Честно говоря, он сказал так, чтобы отвязаться. Не было у него желания оттягиваться в кругу детишек чиновничьей элиты, в обществе случайной постельной подруги, ее едва ли приятного жениха и знакомой только в лицо Ляли Александровой», более всего напоминавшей ему белобрысого окосевшего воробушка. Смешно даже и думать, что там он сумел бы хоть на мгновение, хоть чем-то заполнить черную дыру, пробитую в душе уходом… Нет, в такой тональности он это имя не произнесет даже про себя. Отрезанный ломоть… А Новый год будет встречать дома, у постели бабушки, будет читать ей Флобера или Библию, посмотрит с ней «Голубой огонек» и ляжет спать в половине второго. За день до этого купит на базаре маленькую, но пушистую елочку и положит под нее толстые шерстяные носки, чтобы у бабушки не так мерзли ноги…
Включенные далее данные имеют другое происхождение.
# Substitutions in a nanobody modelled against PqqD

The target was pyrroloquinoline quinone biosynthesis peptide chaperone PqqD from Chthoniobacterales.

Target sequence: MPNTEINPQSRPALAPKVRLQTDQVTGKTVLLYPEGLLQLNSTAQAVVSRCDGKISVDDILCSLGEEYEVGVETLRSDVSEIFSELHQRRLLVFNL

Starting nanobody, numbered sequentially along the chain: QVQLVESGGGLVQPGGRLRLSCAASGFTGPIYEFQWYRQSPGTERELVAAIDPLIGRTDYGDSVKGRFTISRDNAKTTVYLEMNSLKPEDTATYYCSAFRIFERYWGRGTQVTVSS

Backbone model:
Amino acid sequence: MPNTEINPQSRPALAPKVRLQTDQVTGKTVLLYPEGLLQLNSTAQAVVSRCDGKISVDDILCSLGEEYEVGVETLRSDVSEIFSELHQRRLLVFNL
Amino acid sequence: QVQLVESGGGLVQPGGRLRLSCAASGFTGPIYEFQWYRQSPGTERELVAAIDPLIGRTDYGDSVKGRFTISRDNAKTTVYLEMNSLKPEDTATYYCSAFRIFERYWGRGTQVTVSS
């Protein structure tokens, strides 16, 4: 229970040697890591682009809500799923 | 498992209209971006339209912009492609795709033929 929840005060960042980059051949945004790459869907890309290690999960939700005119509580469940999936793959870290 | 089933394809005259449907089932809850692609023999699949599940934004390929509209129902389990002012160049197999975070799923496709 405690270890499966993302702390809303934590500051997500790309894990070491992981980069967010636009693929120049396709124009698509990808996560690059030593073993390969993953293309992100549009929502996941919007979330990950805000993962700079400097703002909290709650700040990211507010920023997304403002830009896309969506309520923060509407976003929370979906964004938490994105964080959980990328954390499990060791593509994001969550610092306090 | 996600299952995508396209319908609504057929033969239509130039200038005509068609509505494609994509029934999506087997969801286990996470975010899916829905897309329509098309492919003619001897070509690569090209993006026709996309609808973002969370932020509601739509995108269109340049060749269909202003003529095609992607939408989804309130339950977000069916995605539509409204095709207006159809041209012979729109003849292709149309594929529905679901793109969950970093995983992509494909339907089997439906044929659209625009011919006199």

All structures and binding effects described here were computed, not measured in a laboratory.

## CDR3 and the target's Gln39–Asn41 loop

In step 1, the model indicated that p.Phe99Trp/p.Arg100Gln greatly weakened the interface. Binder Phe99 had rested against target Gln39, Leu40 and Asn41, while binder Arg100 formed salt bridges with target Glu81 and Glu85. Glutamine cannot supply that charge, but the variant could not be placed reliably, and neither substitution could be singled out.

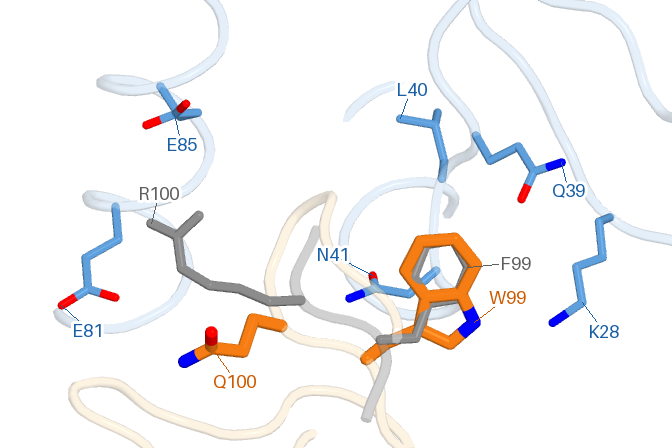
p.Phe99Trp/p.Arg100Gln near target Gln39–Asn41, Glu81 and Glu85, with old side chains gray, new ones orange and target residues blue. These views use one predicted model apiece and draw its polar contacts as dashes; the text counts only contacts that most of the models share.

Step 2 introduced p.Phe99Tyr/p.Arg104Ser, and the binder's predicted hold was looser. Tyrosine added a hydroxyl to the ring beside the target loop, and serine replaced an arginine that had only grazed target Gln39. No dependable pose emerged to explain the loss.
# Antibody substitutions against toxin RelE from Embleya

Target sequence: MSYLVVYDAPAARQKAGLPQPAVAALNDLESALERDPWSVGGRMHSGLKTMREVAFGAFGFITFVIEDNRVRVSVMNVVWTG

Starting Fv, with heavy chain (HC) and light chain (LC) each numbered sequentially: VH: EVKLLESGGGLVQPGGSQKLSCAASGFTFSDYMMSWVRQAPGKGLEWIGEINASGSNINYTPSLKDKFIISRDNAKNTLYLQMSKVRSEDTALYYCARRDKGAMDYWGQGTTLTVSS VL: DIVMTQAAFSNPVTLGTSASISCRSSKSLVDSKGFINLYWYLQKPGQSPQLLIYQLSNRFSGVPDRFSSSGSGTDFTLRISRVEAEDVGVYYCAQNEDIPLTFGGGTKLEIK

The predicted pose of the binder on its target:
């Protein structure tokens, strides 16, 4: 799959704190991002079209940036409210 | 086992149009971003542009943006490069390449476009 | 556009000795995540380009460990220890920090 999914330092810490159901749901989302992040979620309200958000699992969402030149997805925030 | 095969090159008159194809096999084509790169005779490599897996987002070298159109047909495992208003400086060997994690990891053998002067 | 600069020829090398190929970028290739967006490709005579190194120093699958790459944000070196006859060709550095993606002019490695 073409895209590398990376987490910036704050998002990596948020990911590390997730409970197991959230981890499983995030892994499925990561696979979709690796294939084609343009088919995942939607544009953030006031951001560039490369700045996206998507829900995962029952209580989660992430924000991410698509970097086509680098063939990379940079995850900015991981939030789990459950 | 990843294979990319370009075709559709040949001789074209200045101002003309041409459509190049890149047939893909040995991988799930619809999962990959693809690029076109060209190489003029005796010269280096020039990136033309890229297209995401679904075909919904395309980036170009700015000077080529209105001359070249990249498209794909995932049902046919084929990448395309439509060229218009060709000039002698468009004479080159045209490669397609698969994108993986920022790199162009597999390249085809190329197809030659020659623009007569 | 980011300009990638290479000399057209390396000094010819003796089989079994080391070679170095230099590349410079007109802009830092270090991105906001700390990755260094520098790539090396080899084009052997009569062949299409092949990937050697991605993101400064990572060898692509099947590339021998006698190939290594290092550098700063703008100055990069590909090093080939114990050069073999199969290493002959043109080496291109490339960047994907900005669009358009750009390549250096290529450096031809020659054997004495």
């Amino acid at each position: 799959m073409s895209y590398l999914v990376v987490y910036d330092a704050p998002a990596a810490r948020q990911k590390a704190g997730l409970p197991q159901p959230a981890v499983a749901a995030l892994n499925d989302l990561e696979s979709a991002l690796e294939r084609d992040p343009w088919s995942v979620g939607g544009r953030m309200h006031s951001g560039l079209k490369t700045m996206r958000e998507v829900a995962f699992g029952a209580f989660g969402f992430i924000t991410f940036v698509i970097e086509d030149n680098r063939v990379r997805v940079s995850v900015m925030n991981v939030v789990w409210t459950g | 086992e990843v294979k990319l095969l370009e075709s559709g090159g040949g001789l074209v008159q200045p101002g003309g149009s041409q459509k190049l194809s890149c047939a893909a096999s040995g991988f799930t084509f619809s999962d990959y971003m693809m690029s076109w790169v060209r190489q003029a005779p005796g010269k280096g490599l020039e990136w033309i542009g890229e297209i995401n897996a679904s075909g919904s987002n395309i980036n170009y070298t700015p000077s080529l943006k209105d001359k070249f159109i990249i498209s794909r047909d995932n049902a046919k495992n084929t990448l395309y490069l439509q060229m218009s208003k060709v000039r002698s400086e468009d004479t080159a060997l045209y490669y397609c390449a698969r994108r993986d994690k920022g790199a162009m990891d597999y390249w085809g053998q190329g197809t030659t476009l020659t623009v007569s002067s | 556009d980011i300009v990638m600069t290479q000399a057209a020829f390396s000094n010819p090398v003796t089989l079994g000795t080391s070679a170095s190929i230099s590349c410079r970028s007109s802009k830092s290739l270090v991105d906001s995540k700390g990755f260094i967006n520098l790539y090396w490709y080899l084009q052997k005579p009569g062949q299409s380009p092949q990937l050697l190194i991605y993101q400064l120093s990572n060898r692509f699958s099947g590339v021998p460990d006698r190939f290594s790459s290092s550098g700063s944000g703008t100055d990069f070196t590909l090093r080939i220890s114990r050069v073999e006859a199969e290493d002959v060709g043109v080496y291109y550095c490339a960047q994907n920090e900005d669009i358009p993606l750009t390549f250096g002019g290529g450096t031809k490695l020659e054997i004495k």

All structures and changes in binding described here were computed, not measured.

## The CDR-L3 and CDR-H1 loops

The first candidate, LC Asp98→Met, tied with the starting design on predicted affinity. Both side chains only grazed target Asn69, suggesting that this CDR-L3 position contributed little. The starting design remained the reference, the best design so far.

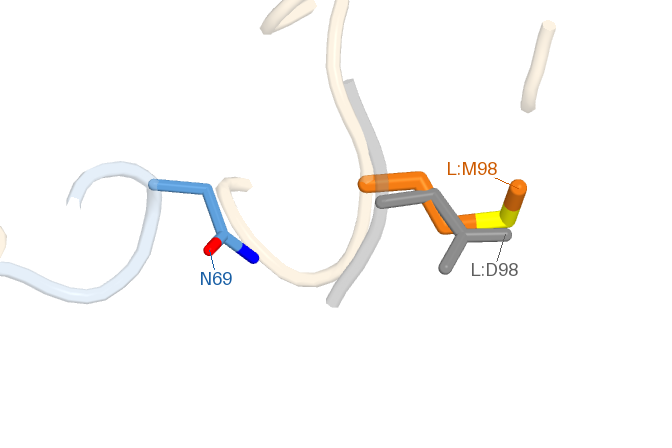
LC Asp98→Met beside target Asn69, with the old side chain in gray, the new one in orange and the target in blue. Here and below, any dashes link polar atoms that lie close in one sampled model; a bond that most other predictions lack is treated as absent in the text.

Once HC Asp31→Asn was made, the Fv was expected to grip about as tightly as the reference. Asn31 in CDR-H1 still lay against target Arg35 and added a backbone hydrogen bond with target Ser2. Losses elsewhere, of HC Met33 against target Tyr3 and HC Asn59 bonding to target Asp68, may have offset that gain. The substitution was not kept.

Однако вышло совсем не так, как он планировал. Двадцать первого декабря у Александры Павловны случился повторный приступ, и «скорая» не успела… Отпевали бабушку в Спасо-Преображенском соборе, хоронили на Серафимовском. Явилось множество людей, большинство из которых было Нилу незнакомо, из речей и разговоров на кладбище, а потом и дома, на поминках, он узнал, каким, оказывается, добрым и чутким человеком была его бабушка, скольким замечательным музыкантам дала путевку в жизнь. Нил, нахохлившись, сидел в черном костюме среди цветов, сжимал в руке забытый поминальный пирожок и думал о том, что вот теперь-то он точно остался один, даже горшка не за кем вынести. Когда все ушли, он позвонил Марине и сказал: «Я буду».